Stored records:
━━━━━━
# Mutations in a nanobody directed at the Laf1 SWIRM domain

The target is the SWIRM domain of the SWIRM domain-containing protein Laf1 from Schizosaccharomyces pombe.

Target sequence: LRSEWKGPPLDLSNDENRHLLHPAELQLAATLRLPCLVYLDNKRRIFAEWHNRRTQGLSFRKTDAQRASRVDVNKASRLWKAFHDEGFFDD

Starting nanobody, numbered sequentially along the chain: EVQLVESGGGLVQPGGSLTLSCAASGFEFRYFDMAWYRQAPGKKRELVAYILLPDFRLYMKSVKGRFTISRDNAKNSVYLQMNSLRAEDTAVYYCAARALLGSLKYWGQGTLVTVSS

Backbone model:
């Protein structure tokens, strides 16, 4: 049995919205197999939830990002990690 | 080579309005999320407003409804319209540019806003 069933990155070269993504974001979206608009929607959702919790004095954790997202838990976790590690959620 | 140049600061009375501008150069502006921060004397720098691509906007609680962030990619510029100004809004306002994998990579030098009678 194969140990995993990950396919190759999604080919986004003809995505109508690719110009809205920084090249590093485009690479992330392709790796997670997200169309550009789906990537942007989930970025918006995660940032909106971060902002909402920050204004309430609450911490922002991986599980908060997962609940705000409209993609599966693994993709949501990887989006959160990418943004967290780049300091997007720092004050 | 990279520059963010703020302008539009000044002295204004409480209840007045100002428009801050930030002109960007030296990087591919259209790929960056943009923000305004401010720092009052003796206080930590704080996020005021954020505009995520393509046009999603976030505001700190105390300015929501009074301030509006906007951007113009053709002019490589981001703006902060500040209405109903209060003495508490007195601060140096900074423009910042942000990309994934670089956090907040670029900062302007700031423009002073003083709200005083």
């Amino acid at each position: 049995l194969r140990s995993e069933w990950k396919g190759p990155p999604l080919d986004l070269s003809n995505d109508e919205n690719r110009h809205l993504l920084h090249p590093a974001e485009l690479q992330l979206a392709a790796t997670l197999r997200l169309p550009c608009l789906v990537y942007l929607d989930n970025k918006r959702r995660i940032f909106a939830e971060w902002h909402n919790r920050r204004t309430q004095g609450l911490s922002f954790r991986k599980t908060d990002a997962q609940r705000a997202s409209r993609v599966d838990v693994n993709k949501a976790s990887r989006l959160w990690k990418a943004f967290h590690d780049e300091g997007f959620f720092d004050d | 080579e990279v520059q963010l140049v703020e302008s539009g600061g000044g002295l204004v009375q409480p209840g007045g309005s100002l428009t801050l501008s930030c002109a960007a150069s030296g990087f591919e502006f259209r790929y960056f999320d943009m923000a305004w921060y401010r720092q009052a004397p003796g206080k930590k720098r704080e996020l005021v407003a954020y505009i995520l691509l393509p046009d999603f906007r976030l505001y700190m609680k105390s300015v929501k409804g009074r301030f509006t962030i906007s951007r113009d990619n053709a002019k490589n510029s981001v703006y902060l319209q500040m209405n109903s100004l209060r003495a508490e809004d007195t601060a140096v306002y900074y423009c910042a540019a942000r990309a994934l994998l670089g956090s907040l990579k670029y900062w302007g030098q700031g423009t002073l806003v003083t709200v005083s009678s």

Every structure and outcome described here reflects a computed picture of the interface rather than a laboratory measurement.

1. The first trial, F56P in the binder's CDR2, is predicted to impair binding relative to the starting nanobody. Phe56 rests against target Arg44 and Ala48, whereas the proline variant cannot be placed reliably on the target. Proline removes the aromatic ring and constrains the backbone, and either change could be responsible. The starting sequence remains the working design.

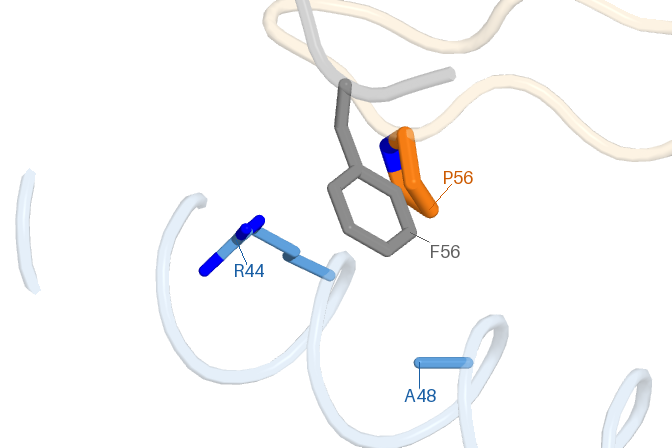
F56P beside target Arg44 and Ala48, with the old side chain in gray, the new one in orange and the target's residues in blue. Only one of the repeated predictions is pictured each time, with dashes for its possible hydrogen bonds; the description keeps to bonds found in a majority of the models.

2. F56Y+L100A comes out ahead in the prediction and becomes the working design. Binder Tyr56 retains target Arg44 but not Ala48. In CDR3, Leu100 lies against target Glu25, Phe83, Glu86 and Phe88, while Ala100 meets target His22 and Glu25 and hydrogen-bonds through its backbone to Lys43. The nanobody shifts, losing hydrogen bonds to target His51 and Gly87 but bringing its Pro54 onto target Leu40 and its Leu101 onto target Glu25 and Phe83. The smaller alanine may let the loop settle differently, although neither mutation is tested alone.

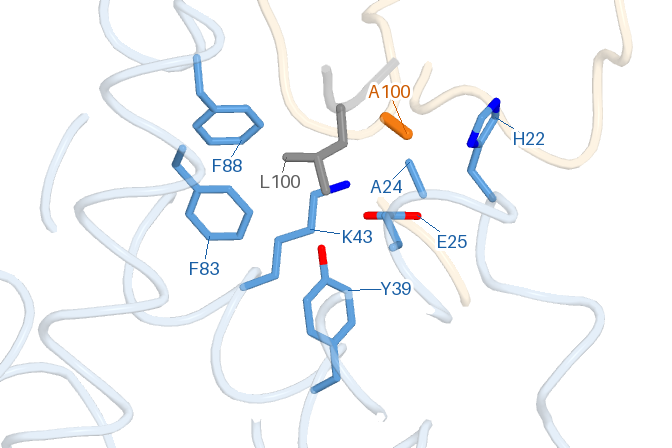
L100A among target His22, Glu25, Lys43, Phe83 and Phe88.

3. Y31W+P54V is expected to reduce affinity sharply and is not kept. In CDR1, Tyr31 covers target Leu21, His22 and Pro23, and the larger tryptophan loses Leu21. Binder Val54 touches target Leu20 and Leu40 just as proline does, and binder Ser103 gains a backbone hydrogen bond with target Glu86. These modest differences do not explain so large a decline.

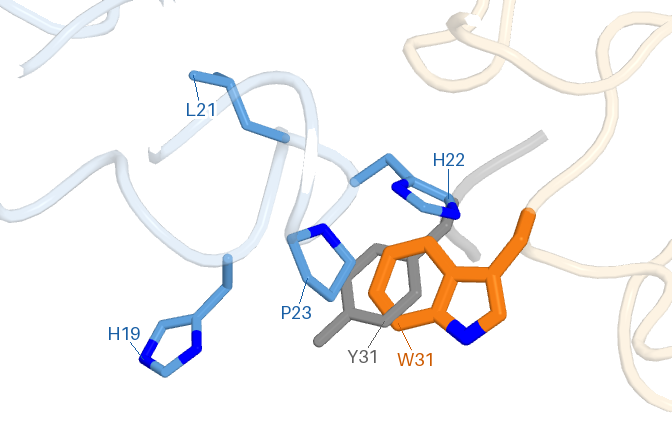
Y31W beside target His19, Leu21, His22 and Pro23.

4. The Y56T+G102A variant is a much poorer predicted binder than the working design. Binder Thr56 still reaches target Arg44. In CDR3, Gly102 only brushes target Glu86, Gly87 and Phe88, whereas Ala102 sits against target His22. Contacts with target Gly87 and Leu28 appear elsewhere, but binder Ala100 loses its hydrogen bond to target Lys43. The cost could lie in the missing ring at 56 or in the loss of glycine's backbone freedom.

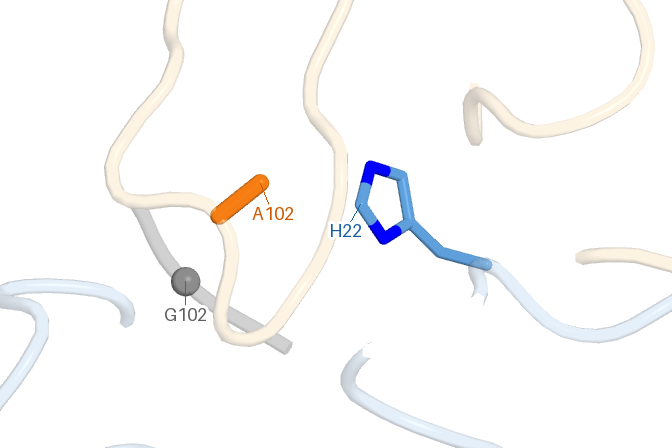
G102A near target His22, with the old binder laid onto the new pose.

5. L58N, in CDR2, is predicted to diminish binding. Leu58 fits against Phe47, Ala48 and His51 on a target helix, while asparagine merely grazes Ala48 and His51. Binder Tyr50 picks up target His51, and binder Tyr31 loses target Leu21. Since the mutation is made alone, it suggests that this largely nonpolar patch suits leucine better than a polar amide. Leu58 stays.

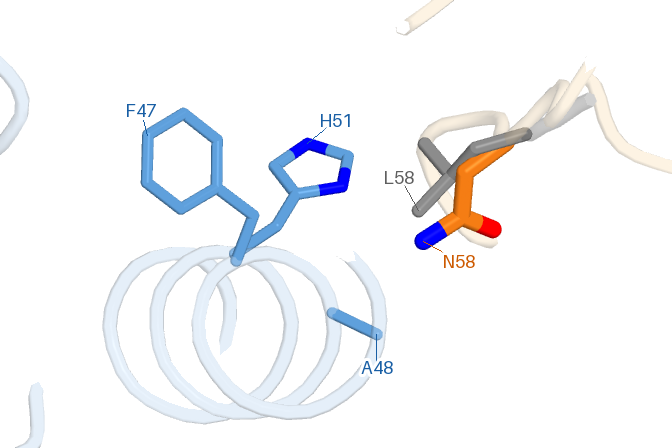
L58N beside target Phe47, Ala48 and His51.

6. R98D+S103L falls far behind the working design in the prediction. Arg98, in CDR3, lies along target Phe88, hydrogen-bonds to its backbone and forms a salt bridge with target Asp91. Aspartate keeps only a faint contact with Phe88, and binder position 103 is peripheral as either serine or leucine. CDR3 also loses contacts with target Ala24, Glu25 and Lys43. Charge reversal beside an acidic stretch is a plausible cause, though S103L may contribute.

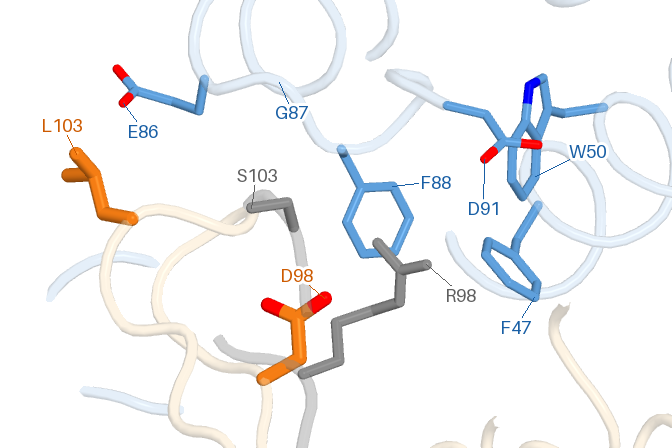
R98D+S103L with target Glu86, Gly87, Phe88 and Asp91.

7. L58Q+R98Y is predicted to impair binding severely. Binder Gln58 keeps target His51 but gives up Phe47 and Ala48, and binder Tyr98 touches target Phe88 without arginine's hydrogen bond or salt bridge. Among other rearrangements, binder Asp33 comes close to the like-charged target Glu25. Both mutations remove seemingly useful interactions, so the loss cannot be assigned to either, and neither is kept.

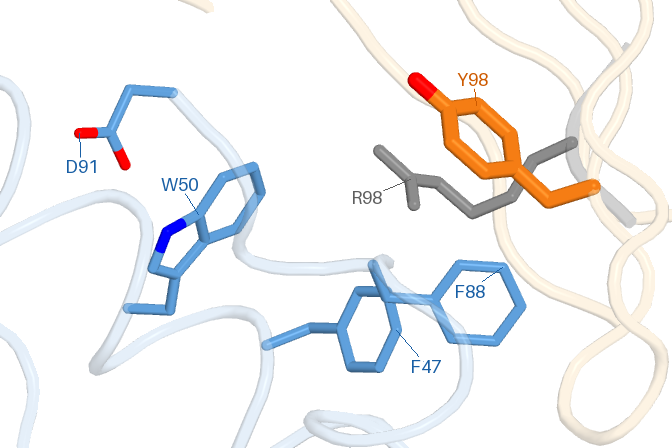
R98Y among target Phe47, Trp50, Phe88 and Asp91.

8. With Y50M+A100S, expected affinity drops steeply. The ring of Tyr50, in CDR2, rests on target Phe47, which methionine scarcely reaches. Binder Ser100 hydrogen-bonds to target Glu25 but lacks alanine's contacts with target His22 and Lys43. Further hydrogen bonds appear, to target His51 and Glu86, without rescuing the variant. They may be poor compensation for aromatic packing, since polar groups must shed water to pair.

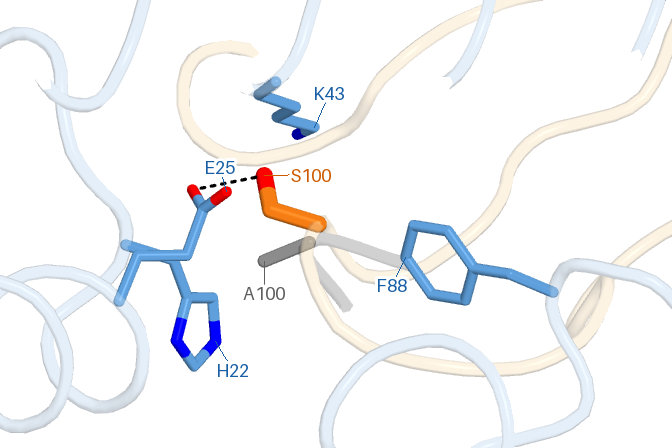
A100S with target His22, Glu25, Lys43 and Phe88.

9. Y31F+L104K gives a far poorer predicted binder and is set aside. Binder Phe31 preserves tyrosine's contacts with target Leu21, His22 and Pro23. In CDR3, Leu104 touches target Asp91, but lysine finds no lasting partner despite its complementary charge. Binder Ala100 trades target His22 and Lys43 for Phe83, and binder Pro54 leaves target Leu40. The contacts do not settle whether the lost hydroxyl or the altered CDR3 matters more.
━━━━━━
▸ **Exercise directions**
The lines from the one containing "R98D+S103L with target" through the final line of the data are to be repeated exactly, with both ends included and all pictures left out.

▸ **Reply to the exercise**
R98D+S103L with target Glu86, Gly87, Phe88 and Asp91.

7. L58Q+R98Y is predicted to impair binding severely. Binder Gln58 keeps target His51 but gives up Phe47 and Ala48, and binder Tyr98 touches target Phe88 without arginine's hydrogen bond or salt bridge. Among other rearrangements, binder Asp33 comes close to the like-charged target Glu25. Both mutations remove seemingly useful interactions, so the loss cannot be assigned to either, and neither is kept.

R98Y among target Phe47, Trp50, Phe88 and Asp91.

8. With Y50M+A100S, expected affinity drops steeply. The ring of Tyr50, in CDR2, rests on target Phe47, which methionine scarcely reaches. Binder Ser100 hydrogen-bonds to target Glu25 but lacks alanine's contacts with target His22 and Lys43. Further hydrogen bonds appear, to target His51 and Glu86, without rescuing the variant. They may be poor compensation for aromatic packing, since polar groups must shed water to pair.

A100S with target His22, Glu25, Lys43 and Phe88.

9. Y31F+L104K gives a far poorer predicted binder and is set aside. Binder Phe31 preserves tyrosine's contacts with target Leu21, His22 and Pro23. In CDR3, Leu104 touches target Asp91, but lysine finds no lasting partner despite its complementary charge. Binder Ala100 trades target His22 and Lys43 for Phe83, and binder Pro54 leaves target Leu40. The contacts do not settle whether the lost hydroxyl or the altered CDR3 matters more.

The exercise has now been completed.